[Prompt]
In this exercise, return the whole listing exactly, excluding any images.

[Data provided]

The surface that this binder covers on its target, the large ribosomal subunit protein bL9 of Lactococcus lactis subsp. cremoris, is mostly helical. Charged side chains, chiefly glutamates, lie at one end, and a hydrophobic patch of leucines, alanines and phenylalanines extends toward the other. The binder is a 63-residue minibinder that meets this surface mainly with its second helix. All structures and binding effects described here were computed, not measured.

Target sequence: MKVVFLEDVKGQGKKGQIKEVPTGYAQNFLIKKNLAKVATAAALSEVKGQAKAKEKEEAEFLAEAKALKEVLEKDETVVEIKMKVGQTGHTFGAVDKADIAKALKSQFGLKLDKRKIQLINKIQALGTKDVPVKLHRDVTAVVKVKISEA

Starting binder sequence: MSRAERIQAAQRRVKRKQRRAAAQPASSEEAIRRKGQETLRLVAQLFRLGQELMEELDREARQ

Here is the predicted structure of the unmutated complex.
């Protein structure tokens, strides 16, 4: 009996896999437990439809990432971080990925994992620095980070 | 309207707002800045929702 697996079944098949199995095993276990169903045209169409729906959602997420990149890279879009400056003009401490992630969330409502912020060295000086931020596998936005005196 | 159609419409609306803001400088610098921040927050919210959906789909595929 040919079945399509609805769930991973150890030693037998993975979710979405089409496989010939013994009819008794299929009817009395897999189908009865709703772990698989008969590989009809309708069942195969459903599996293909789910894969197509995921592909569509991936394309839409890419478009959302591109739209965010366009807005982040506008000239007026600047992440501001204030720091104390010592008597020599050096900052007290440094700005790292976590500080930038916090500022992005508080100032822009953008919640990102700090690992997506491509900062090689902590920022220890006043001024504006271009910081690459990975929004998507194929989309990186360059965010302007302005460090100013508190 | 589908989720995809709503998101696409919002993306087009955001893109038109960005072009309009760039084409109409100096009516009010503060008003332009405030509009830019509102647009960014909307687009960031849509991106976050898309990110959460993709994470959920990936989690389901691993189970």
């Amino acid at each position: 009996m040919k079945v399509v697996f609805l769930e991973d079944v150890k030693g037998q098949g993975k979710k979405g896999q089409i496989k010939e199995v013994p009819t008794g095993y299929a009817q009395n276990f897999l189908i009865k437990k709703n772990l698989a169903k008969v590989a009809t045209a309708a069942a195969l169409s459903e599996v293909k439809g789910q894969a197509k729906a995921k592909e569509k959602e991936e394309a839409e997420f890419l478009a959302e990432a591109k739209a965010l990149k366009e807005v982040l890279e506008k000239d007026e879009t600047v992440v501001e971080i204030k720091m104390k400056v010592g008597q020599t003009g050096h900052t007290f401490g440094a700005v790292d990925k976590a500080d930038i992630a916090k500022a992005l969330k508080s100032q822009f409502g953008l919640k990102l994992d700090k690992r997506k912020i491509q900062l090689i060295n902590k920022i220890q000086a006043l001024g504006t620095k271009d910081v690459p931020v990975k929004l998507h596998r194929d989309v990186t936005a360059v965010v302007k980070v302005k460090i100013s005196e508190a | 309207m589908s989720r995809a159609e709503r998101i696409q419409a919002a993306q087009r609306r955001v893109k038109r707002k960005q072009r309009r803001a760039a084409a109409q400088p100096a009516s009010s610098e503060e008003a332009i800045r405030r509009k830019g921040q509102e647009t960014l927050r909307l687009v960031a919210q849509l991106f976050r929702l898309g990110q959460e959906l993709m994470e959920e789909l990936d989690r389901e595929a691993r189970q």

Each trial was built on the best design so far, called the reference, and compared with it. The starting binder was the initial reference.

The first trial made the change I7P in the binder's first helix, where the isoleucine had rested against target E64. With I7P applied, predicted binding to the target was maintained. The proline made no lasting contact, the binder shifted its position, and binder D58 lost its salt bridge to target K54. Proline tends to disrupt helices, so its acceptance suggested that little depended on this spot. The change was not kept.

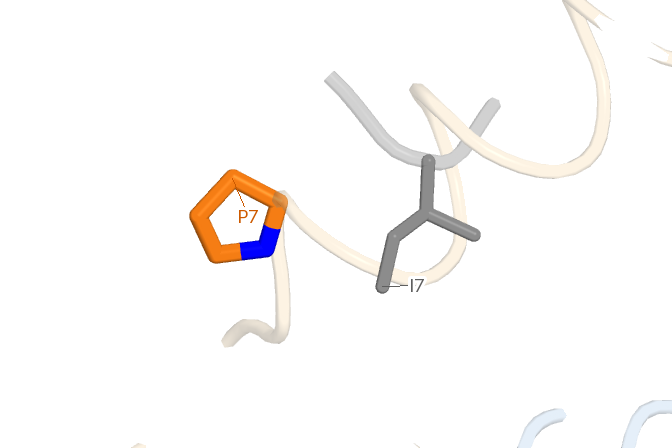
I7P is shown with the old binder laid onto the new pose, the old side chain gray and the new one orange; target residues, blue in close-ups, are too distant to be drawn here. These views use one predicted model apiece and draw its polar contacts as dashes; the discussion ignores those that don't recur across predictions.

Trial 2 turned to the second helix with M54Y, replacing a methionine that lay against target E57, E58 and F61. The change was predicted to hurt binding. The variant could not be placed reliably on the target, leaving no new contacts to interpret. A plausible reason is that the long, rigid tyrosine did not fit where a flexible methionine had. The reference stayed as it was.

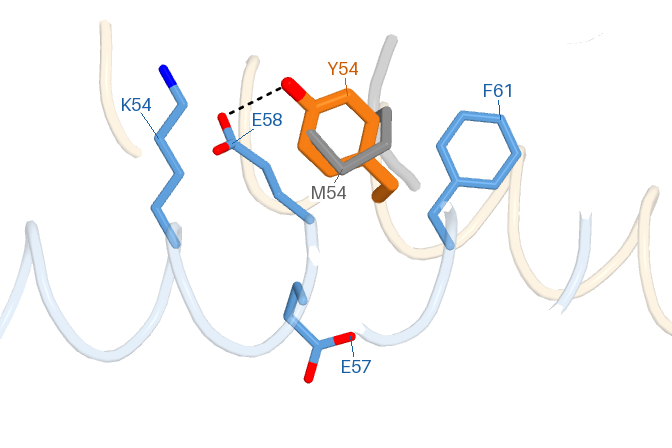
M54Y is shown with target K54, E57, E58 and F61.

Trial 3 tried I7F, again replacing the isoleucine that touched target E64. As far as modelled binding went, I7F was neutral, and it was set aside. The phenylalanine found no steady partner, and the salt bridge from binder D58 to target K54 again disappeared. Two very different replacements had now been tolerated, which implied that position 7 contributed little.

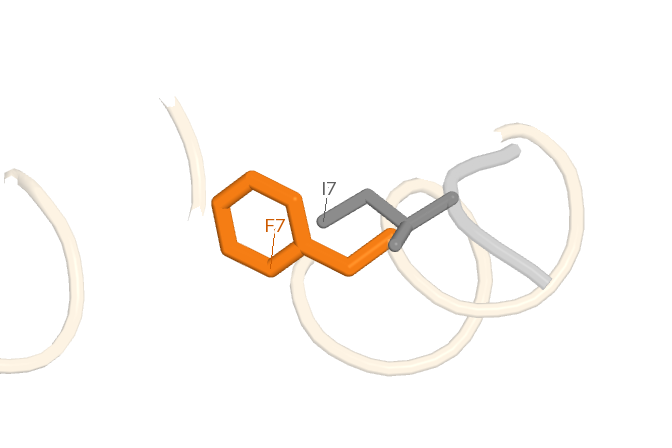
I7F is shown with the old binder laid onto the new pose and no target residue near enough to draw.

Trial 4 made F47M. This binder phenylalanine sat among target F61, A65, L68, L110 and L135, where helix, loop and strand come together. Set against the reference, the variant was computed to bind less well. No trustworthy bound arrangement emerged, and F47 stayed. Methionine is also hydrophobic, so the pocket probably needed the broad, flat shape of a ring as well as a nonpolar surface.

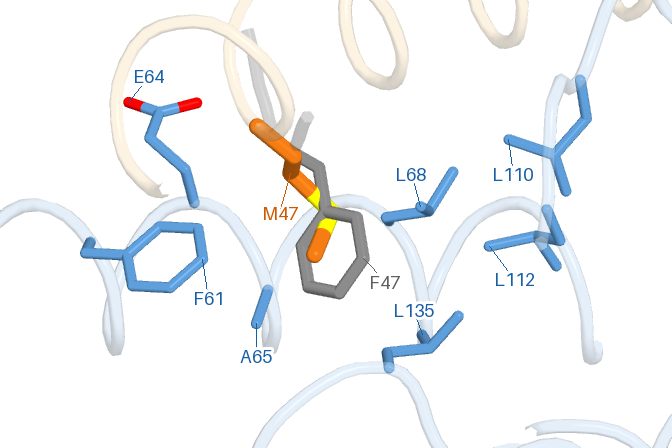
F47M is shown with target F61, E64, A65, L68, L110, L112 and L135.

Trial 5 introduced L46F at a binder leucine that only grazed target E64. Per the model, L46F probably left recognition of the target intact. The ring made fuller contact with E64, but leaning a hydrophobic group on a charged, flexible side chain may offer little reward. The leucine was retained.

[Exercise response]
The surface that this binder covers on its target, the large ribosomal subunit protein bL9 of Lactococcus lactis subsp. cremoris, is mostly helical. Charged side chains, chiefly glutamates, lie at one end, and a hydrophobic patch of leucines, alanines and phenylalanines extends toward the other. The binder is a 63-residue minibinder that meets this surface mainly with its second helix. All structures and binding effects described here were computed, not measured.

Target sequence: MKVVFLEDVKGQGKKGQIKEVPTGYAQNFLIKKNLAKVATAAALSEVKGQAKAKEKEEAEFLAEAKALKEVLEKDETVVEIKMKVGQTGHTFGAVDKADIAKALKSQFGLKLDKRKIQLINKIQALGTKDVPVKLHRDVTAVVKVKISEA

Starting binder sequence: MSRAERIQAAQRRVKRKQRRAAAQPASSEEAIRRKGQETLRLVAQLFRLGQELMEELDREARQ

Here is the predicted structure of the unmutated complex.
């Protein structure tokens, strides 16, 4: 009996896999437990439809990432971080990925994992620095980070 | 309207707002800045929702 697996079944098949199995095993276990169903045209169409729906959602997420990149890279879009400056003009401490992630969330409502912020060295000086931020596998936005005196 | 159609419409609306803001400088610098921040927050919210959906789909595929 040919079945399509609805769930991973150890030693037998993975979710979405089409496989010939013994009819008794299929009817009395897999189908009865709703772990698989008969590989009809309708069942195969459903599996293909789910894969197509995921592909569509991936394309839409890419478009959302591109739209965010366009807005982040506008000239007026600047992440501001204030720091104390010592008597020599050096900052007290440094700005790292976590500080930038916090500022992005508080100032822009953008919640990102700090690992997506491509900062090689902590920022220890006043001024504006271009910081690459990975929004998507194929989309990186360059965010302007302005460090100013508190 | 589908989720995809709503998101696409919002993306087009955001893109038109960005072009309009760039084409109409100096009516009010503060008003332009405030509009830019509102647009960014909307687009960031849509991106976050898309990110959460993709994470959920990936989690389901691993189970």
């Amino acid at each position: 009996m040919k079945v399509v697996f609805l769930e991973d079944v150890k030693g037998q098949g993975k979710k979405g896999q089409i496989k010939e199995v013994p009819t008794g095993y299929a009817q009395n276990f897999l189908i009865k437990k709703n772990l698989a169903k008969v590989a009809t045209a309708a069942a195969l169409s459903e599996v293909k439809g789910q894969a197509k729906a995921k592909e569509k959602e991936e394309a839409e997420f890419l478009a959302e990432a591109k739209a965010l990149k366009e807005v982040l890279e506008k000239d007026e879009t600047v992440v501001e971080i204030k720091m104390k400056v010592g008597q020599t003009g050096h900052t007290f401490g440094a700005v790292d990925k976590a500080d930038i992630a916090k500022a992005l969330k508080s100032q822009f409502g953008l919640k990102l994992d700090k690992r997506k912020i491509q900062l090689i060295n902590k920022i220890q000086a006043l001024g504006t620095k271009d910081v690459p931020v990975k929004l998507h596998r194929d989309v990186t936005a360059v965010v302007k980070v302005k460090i100013s005196e508190a | 309207m589908s989720r995809a159609e709503r998101i696409q419409a919002a993306q087009r609306r955001v893109k038109r707002k960005q072009r309009r803001a760039a084409a109409q400088p100096a009516s009010s610098e503060e008003a332009i800045r405030r509009k830019g921040q509102e647009t960014l927050r909307l687009v960031a919210q849509l991106f976050r929702l898309g990110q959460e959906l993709m994470e959920e789909l990936d989690r389901e595929a691993r189970q």

Each trial was built on the best design so far, called the reference, and compared with it. The starting binder was the initial reference.

The first trial made the change I7P in the binder's first helix, where the isoleucine had rested against target E64. With I7P applied, predicted binding to the target was maintained. The proline made no lasting contact, the binder shifted its position, and binder D58 lost its salt bridge to target K54. Proline tends to disrupt helices, so its acceptance suggested that little depended on this spot. The change was not kept.

I7P is shown with the old binder laid onto the new pose, the old side chain gray and the new one orange; target residues, blue in close-ups, are too distant to be drawn here. These views use one predicted model apiece and draw its polar contacts as dashes; the discussion ignores those that don't recur across predictions.

Trial 2 turned to the second helix with M54Y, replacing a methionine that lay against target E57, E58 and F61. The change was predicted to hurt binding. The variant could not be placed reliably on the target, leaving no new contacts to interpret. A plausible reason is that the long, rigid tyrosine did not fit where a flexible methionine had. The reference stayed as it was.

M54Y is shown with target K54, E57, E58 and F61.

Trial 3 tried I7F, again replacing the isoleucine that touched target E64. As far as modelled binding went, I7F was neutral, and it was set aside. The phenylalanine found no steady partner, and the salt bridge from binder D58 to target K54 again disappeared. Two very different replacements had now been tolerated, which implied that position 7 contributed little.

I7F is shown with the old binder laid onto the new pose and no target residue near enough to draw.

Trial 4 made F47M. This binder phenylalanine sat among target F61, A65, L68, L110 and L135, where helix, loop and strand come together. Set against the reference, the variant was computed to bind less well. No trustworthy bound arrangement emerged, and F47 stayed. Methionine is also hydrophobic, so the pocket probably needed the broad, flat shape of a ring as well as a nonpolar surface.

F47M is shown with target F61, E64, A65, L68, L110, L112 and L135.

Trial 5 introduced L46F at a binder leucine that only grazed target E64. Per the model, L46F probably left recognition of the target intact. The ring made fuller contact with E64, but leaning a hydrophobic group on a charged, flexible side chain may offer little reward. The leucine was retained.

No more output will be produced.